Wien. Die europäischen Städte wollen mehr Mitspracherecht in der EU. Darüber sind sich alle Bürgermeister innerhalb der EU einig. Um das zu konkretisieren, haben sich am Dienstag in Wien rund 20 Vertreter europäischer Hauptstädte getroffen, um die "Wiener Deklaration" zu verabschieden. Das Ziel: die städtische Dimension in alle relevanten Entscheidungsprozesse der EU zu verankern. "Immerhin leben 70 Prozent der Europäer in Städten oder im Umfeld von Städten", erklärte Gastgeber Bürgermeister Michael Häupl.

So fordern etwa die Hauptstädte, dass mehr Expertengruppen aus ihrem Bereich in der EU-Kommission vertreten sind. Politisch gewählte Städte-Vertreter sollten zudem ein Rederecht im EU-Parlament bekommen, um sich mehr Gehör verschaffen zu können. Gefordert wird etwa auch, dass künftig die Bevölkerungsdichte als Verteilungskriterium für EU-Ressourcen herangezogen werden soll - wobei diese Idee von den größeren westeuropäischen Ländern weniger unterstützt werde als von den östlicheren, wie etwa Estland, Lettland, Litauen oder Warschau.

Mehr Spielraum für Städte

Und was den finanziellen Handlungsspielraum der Städte betrifft, so wünscht man sich flexiblere Regelungen, um öffentliche Investitionen für die Schaffung von Arbeitsplätzen zu fördern. Gemeint ist hier die Möglichkeit, nachhaltige Investitionen - etwa im Bereich Bildung, Forschung, aber auch öffentlicher Verkehr oder Gesundheit - aus der Verschuldung herausrechnen zu dürfen. "Es geht darum, dass man den Städten definierter Weise einen größeren Spielraum beim Aufnehmen von Fremdmittel erlaubt", erklärte Häupl der "Wiener Zeitung."

Auf alle Fälle würden künftig andere Abrechnungsmodelle für öffentliche Haushalte zur Anwendung kommen, versicherte Häupl. Abrechnungsmodelle, die etwa Abschreibungen über längere Perioden ermöglichen würden. Dafür bedarf es allerdings einer Änderung des Maastricht-Abkommens. Und ob sich das bis 2016 - das Jahr, ab dem laut EU keine Neuverschuldung mehr stattfinden darf - noch ausgehen wird, konnte der Bürgermeister nicht sagen. "Ich nehme es aber 2017 oder 2018 auch noch", witzelte er.

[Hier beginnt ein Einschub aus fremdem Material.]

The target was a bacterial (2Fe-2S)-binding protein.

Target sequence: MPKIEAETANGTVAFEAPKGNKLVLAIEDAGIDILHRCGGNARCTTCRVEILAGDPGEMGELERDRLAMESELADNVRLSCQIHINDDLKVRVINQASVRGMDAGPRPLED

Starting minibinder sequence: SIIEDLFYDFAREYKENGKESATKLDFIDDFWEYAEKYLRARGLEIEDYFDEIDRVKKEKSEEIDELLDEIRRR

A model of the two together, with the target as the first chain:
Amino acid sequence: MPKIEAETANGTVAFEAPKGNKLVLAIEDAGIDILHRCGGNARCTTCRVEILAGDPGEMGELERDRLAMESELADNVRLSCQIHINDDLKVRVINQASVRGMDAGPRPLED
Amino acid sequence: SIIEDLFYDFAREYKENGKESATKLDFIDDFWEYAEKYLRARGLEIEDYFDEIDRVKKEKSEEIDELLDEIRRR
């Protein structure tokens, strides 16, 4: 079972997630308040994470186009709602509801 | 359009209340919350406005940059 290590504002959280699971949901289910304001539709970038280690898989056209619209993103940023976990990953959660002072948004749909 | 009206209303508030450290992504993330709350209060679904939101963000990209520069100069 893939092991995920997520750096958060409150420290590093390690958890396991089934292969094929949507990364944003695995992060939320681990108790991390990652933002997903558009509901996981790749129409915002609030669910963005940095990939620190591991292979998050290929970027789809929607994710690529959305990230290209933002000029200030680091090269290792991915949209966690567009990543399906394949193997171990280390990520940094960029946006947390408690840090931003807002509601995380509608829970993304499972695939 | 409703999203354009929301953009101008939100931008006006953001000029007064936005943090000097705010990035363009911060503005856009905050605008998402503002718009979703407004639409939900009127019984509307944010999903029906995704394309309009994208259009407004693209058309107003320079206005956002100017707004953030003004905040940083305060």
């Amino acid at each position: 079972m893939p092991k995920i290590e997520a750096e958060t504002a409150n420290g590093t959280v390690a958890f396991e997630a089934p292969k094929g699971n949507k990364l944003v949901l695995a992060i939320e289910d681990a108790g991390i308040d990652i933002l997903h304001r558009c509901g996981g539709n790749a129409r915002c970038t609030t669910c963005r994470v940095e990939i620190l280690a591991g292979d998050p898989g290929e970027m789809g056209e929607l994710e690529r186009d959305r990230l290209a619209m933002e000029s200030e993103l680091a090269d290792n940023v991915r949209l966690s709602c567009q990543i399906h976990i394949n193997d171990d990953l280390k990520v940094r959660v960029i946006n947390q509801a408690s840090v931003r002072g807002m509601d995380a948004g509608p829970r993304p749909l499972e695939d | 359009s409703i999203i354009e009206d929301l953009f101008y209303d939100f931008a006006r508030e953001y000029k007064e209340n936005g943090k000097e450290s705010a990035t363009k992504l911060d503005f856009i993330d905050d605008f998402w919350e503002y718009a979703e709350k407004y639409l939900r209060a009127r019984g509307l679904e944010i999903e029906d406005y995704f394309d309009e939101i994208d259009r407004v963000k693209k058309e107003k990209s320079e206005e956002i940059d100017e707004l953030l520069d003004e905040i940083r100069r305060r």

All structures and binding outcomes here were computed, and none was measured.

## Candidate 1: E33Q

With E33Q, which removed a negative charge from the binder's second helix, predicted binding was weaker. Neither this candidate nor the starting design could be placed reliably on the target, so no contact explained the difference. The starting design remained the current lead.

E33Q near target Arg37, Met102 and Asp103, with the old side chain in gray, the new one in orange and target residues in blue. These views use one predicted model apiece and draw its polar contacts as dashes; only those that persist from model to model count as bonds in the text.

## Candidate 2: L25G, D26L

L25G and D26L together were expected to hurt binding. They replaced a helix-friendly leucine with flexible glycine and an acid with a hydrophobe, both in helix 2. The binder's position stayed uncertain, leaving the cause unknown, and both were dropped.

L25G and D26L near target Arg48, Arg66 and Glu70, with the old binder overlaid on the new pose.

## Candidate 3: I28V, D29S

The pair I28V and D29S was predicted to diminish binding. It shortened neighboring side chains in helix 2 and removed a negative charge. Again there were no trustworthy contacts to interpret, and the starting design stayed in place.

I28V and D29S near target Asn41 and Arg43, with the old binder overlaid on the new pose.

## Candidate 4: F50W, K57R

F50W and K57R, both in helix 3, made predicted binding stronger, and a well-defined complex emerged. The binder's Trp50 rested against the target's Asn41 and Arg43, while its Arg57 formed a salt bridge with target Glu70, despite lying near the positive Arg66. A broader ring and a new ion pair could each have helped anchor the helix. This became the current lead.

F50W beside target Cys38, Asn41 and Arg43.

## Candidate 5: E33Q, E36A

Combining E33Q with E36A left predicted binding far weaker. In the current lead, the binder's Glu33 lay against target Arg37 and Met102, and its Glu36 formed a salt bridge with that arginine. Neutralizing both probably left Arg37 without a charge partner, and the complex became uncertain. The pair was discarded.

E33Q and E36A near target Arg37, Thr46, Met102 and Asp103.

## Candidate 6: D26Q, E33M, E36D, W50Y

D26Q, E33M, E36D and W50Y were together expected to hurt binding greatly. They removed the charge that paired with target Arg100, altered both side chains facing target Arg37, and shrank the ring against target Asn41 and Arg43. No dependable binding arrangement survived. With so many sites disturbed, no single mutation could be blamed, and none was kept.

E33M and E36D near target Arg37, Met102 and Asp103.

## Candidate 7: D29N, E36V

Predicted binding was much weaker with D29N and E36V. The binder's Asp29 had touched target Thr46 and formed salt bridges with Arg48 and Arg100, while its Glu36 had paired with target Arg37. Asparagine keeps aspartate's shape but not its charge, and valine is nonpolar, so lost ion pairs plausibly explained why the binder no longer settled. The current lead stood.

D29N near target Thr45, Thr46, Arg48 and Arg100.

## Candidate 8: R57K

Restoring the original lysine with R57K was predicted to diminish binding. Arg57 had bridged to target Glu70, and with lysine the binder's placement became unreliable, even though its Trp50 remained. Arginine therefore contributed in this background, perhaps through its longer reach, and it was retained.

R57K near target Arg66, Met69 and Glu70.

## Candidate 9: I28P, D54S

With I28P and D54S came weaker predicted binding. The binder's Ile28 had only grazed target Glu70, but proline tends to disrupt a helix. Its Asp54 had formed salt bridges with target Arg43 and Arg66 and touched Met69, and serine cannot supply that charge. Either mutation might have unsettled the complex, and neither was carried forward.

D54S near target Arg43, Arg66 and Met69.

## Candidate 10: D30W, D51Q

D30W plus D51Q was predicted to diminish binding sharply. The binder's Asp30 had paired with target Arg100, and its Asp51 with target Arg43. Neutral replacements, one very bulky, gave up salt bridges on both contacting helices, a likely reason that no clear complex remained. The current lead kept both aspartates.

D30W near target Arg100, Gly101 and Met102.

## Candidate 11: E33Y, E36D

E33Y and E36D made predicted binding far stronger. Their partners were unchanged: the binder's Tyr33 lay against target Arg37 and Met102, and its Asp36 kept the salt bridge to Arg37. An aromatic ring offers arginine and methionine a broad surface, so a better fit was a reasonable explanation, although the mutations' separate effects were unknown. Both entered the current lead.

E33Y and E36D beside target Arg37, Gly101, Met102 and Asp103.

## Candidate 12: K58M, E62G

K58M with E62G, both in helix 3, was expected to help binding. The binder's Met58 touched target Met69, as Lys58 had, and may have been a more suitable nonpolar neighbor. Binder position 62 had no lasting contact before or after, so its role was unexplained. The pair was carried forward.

Generell handle es sich bei der Deklaration um einen Weg der kleinen Schritte. Alleine die Selbstorganisation der Bürgermeister sei eine bemerkenswerte Leistung, so Häupl. Was die Mitsprache im EU-Parlament betrifft, so wäre etwa der Ausschuss der Regionen für Häupl ein taugliches Gremium, um die Städte zu vertreten. Vorstellbar wäre für ihn ein Vetorecht, wie er das auch schon für den heimischen Finanzausgleich vorgeschlagen hatte.

Region statt Hauptstadt

Tatsache ist, dass die Städte künftig viele Probleme zu lösen haben - und die sind überall dieselben, was etwa die Themen Wohnen, Mobilität, Migration und Jugendarbeitslosigkeit anbelangt.

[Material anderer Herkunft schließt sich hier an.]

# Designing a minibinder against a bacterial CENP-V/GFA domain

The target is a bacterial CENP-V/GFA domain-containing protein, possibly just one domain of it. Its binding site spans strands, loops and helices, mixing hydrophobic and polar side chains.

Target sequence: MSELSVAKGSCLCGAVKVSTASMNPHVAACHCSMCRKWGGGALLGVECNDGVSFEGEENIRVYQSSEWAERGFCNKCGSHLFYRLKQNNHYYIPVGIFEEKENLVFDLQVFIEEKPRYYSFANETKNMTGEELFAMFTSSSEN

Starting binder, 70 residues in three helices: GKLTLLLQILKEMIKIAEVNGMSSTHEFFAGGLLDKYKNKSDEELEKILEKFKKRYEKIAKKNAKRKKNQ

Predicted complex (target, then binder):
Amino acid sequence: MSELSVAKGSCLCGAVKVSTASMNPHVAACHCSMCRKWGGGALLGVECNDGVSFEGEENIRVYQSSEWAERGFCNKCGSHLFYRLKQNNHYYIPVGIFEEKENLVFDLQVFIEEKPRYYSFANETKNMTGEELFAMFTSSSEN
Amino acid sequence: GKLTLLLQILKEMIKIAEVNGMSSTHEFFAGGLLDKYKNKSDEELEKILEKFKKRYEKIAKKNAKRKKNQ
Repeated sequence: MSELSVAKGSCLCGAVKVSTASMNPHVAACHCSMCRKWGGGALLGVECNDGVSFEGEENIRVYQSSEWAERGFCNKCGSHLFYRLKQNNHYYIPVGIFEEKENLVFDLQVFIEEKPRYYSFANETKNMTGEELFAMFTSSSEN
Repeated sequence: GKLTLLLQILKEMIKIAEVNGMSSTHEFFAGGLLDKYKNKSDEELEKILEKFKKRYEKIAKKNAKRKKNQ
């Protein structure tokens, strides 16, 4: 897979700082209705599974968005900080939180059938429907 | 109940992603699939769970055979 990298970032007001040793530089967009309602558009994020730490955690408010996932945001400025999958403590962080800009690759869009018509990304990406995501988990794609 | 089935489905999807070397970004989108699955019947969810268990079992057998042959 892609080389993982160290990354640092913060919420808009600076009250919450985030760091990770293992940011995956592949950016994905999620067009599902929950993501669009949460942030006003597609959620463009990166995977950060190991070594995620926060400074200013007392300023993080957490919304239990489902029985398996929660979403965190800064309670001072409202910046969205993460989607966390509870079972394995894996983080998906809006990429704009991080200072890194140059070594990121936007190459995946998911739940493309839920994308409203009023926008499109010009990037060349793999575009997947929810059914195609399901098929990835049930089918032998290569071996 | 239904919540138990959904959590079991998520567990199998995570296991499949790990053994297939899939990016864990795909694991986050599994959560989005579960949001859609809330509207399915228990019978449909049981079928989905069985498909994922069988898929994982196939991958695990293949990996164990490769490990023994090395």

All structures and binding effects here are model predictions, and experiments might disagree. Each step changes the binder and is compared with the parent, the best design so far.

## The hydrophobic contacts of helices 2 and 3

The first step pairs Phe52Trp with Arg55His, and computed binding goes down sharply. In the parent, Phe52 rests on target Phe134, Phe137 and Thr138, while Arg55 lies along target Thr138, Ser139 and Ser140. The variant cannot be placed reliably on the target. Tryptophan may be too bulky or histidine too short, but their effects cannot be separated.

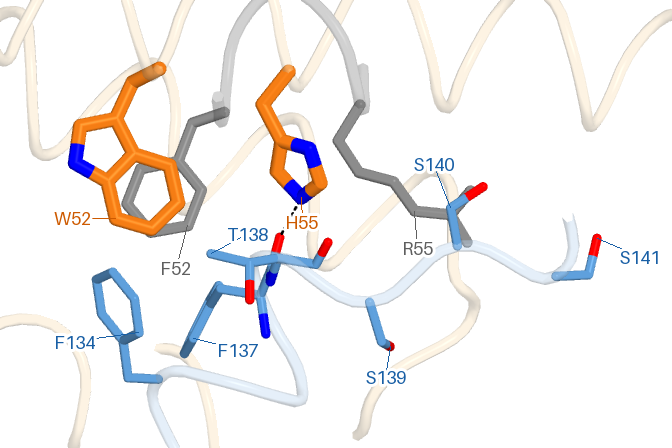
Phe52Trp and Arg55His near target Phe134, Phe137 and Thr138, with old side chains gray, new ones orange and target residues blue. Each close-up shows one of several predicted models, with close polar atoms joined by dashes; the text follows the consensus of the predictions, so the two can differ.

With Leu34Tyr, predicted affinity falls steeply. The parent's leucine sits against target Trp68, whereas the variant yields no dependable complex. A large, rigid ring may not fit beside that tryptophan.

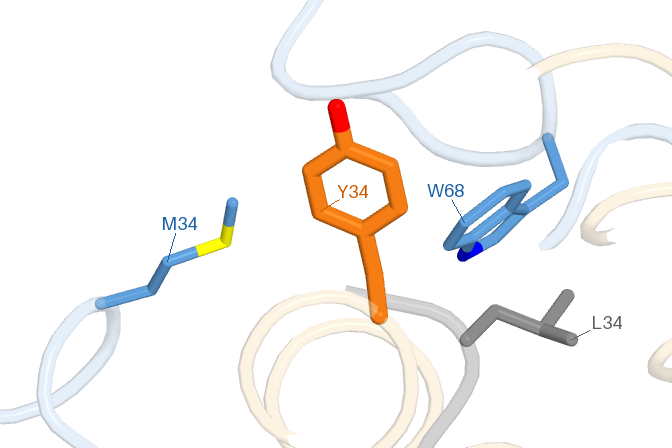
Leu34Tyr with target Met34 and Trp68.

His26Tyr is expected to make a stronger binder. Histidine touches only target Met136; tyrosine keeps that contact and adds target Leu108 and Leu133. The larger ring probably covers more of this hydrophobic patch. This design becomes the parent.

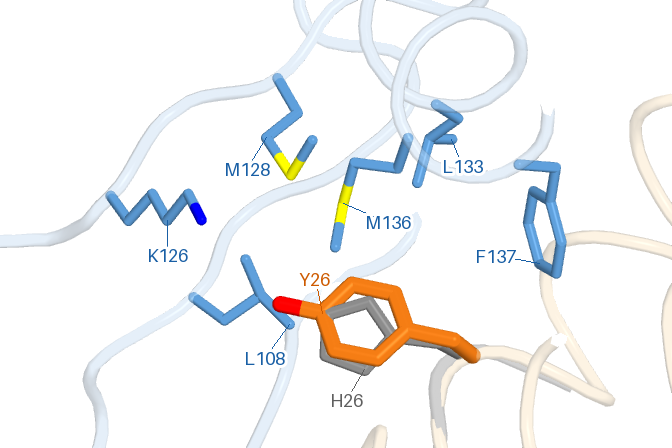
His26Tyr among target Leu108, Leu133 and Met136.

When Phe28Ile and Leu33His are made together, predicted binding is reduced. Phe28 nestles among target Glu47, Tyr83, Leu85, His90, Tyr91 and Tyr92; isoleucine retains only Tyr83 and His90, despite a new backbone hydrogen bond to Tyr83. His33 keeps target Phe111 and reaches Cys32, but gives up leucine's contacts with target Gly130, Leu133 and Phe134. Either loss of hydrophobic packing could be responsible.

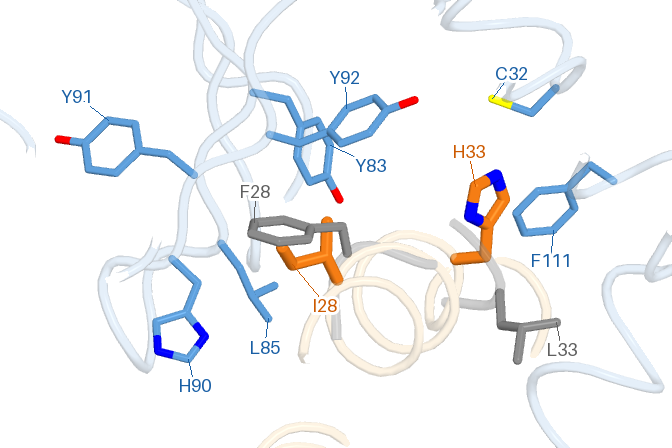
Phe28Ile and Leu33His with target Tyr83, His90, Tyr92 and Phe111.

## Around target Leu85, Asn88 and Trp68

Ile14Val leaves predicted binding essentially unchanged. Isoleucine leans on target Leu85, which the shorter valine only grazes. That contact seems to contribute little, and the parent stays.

Der sozialdemokratische Amsterdamer Bürgermeister Eberhard van der Laan wünscht sich deswegen auch mehr Kooperationen zwischen den Städten. Der Erfolg von Amsterdam soll auch der Erfolg von Den Haag oder Rotterdam sein, sagt der Bürgermeister. Wenn etwa ein Tourist nach Amsterdam kommt und ein Museum besucht, sollte das Ticket auch für Museen in Den Haag oder Rotterdam gültig sein. Auch die Öffi-Fahrscheine könnten für andere Städte und die Verbindungen dazwischen gelten. Die Städte-Kooperationen kann er sich auch länderübergreifend vorstellen. Für Eindhoven, das an der deutschen Grenze liegt, sei es sinnvoll, mit Aachen in Deutschland zusammenzuarbeiten und gemeinsame Konzepte zu entwickeln.

Die Stellung der Hauptstadt in einem Staat hält er hingegen für veraltet. Man müsse sich als Region begreifen. Wenn sich Amsterdam und Rotterdam als Rivalen begreifen würden, dann wäre das Selbstmord. Stattdessen profitiere man voneinander. Amsterdam vom internationalen Hafen in Rotterdam und Rotterdam von den Touristen in Amsterdam.

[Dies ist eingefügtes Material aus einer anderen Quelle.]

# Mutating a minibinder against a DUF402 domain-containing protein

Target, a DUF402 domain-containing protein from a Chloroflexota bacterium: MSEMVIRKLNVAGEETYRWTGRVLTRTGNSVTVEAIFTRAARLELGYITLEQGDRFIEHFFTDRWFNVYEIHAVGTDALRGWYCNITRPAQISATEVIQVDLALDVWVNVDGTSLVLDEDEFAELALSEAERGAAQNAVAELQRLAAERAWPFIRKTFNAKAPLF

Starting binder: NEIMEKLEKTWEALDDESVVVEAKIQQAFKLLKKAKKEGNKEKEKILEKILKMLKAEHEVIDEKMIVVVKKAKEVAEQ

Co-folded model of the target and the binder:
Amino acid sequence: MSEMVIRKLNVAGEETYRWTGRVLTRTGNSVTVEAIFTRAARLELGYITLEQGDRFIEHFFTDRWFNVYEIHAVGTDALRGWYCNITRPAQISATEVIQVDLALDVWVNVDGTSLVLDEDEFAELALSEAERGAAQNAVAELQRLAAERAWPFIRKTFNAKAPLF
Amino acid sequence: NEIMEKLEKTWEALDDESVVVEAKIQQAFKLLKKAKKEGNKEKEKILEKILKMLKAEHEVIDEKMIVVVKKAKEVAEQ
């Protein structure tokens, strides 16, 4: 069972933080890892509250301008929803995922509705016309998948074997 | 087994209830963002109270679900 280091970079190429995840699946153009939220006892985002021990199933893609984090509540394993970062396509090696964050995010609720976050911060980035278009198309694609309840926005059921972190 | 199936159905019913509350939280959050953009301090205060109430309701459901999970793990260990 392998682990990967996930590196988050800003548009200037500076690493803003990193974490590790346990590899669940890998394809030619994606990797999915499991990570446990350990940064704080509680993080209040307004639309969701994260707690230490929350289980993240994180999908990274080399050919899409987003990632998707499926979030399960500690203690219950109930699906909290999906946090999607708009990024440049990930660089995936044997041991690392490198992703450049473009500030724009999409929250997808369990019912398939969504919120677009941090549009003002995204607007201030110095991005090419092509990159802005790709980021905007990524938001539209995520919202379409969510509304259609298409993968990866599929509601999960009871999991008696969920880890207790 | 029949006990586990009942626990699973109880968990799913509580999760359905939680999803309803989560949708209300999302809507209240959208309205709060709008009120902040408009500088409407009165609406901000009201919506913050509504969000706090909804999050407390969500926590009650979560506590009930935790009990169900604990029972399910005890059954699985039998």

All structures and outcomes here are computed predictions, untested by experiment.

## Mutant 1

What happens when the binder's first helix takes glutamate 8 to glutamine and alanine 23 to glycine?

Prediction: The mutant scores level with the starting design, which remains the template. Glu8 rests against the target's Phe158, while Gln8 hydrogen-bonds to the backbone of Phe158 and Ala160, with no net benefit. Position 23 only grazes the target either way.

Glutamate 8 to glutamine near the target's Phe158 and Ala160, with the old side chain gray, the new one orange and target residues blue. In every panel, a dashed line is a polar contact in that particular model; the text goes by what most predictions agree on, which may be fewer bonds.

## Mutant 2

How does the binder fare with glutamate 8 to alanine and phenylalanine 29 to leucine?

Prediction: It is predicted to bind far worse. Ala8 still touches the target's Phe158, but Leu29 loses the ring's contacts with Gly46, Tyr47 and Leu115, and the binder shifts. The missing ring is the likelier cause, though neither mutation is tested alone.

Partnerschaften hält die holländische Hauptstadt mit London, Paris und Berlin. Neuerdings auch mit Athen. Die griechische Stadt ist in großen Schwierigkeiten und brauche Hilfe, sagt van der Laan. Amsterdam wolle seinen Beitrag leisten, damit die Stadt wieder auf die Beine kommt. Vielleicht sei es ja in 100 Jahren umgekehrt und Amsterdam ist auf die Hilfe von Athen angewiesen, so van der Laan.